━━━ AVAILABLE DATA ━━━

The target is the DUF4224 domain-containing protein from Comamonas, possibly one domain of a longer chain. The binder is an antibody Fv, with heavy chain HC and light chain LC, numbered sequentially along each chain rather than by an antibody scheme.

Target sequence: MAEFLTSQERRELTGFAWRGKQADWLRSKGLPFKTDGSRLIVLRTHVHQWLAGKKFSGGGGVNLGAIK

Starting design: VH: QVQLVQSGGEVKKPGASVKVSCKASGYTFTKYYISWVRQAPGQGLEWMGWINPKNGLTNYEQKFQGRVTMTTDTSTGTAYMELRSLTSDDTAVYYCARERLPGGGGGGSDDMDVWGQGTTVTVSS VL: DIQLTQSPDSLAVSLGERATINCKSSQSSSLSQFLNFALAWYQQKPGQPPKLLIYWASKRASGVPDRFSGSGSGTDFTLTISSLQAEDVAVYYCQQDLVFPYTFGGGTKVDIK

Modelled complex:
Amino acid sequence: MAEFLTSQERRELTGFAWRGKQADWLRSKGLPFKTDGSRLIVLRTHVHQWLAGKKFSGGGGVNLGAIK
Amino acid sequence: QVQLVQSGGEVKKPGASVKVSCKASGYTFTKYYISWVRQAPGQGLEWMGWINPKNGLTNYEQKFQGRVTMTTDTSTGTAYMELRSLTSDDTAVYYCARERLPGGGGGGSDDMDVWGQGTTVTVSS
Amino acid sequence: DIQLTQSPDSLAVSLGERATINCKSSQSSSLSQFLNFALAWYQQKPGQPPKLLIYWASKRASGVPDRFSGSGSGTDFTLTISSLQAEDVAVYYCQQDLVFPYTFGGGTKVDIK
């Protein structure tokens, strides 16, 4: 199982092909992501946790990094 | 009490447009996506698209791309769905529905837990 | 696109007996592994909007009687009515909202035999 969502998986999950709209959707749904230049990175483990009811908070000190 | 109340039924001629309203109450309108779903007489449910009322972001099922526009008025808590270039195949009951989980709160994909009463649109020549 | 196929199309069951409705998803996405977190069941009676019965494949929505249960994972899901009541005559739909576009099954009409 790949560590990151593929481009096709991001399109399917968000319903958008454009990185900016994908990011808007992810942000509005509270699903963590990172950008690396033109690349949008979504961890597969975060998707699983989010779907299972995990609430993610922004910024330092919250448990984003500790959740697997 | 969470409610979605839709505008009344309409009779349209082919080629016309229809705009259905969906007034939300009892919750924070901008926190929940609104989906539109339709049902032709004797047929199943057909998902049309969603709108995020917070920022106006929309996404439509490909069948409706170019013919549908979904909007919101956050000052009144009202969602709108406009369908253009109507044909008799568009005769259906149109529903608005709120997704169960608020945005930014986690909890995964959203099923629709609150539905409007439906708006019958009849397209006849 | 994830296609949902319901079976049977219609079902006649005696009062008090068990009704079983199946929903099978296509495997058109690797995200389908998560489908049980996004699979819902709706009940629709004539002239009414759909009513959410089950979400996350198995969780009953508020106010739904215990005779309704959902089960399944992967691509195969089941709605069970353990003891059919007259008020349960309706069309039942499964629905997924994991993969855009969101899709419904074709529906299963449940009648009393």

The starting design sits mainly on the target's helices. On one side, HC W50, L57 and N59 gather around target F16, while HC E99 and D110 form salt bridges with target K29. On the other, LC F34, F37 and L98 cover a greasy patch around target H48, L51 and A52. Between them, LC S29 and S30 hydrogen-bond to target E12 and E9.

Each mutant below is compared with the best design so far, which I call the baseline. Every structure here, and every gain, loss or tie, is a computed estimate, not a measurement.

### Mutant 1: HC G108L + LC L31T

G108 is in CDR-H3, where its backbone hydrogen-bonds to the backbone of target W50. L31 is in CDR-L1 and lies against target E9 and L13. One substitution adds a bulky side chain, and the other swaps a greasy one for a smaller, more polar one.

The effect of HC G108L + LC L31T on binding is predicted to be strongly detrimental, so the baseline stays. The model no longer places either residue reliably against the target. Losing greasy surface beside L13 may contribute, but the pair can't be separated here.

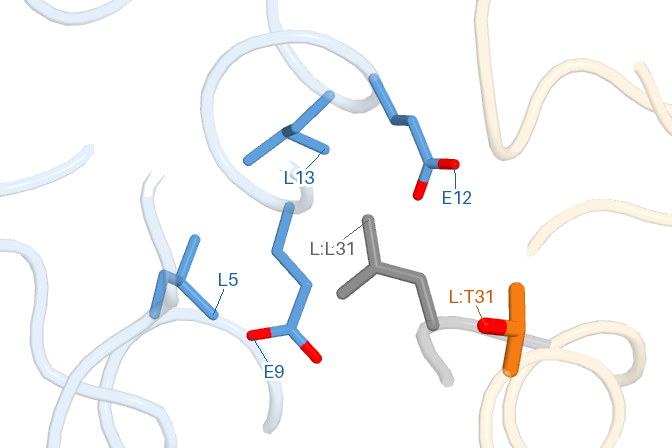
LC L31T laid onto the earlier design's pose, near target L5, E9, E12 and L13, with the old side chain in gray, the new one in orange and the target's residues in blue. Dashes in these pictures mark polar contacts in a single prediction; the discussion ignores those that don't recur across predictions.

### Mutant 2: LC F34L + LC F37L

━━━

* EXERCISE PROMPT *
Return all lines of the data in which the string "design" appears.

* RESPONSE TO THIS TASK *
Starting design: VH: QVQLVQSGGEVKKPGASVKVSCKASGYTFTKYYISWVRQAPGQGLEWMGWINPKNGLTNYEQKFQGRVTMTTDTSTGTAYMELRSLTSDDTAVYYCARERLPGGGGGGSDDMDVWGQGTTVTVSS VL: DIQLTQSPDSLAVSLGERATINCKSSQSSSLSQFLNFALAWYQQKPGQPPKLLIYWASKRASGVPDRFSGSGSGTDFTLTISSLQAEDVAVYYCQQDLVFPYTFGGGTKVDIK
The starting design sits mainly on the target's helices. On one side, HC W50, L57 and N59 gather around target F16, while HC E99 and D110 form salt bridges with target K29. On the other, LC F34, F37 and L98 cover a greasy patch around target H48, L51 and A52. Between them, LC S29 and S30 hydrogen-bond to target E12 and E9.
Each mutant below is compared with the best design so far, which I call the baseline. Every structure here, and every gain, loss or tie, is a computed estimate, not a measurement.
LC L31T laid onto the earlier design's pose, near target L5, E9, E12 and L13, with the old side chain in gray, the new one in orange and the target's residues in blue. Dashes in these pictures mark polar contacts in a single prediction; the discussion ignores those that don't recur across predictions.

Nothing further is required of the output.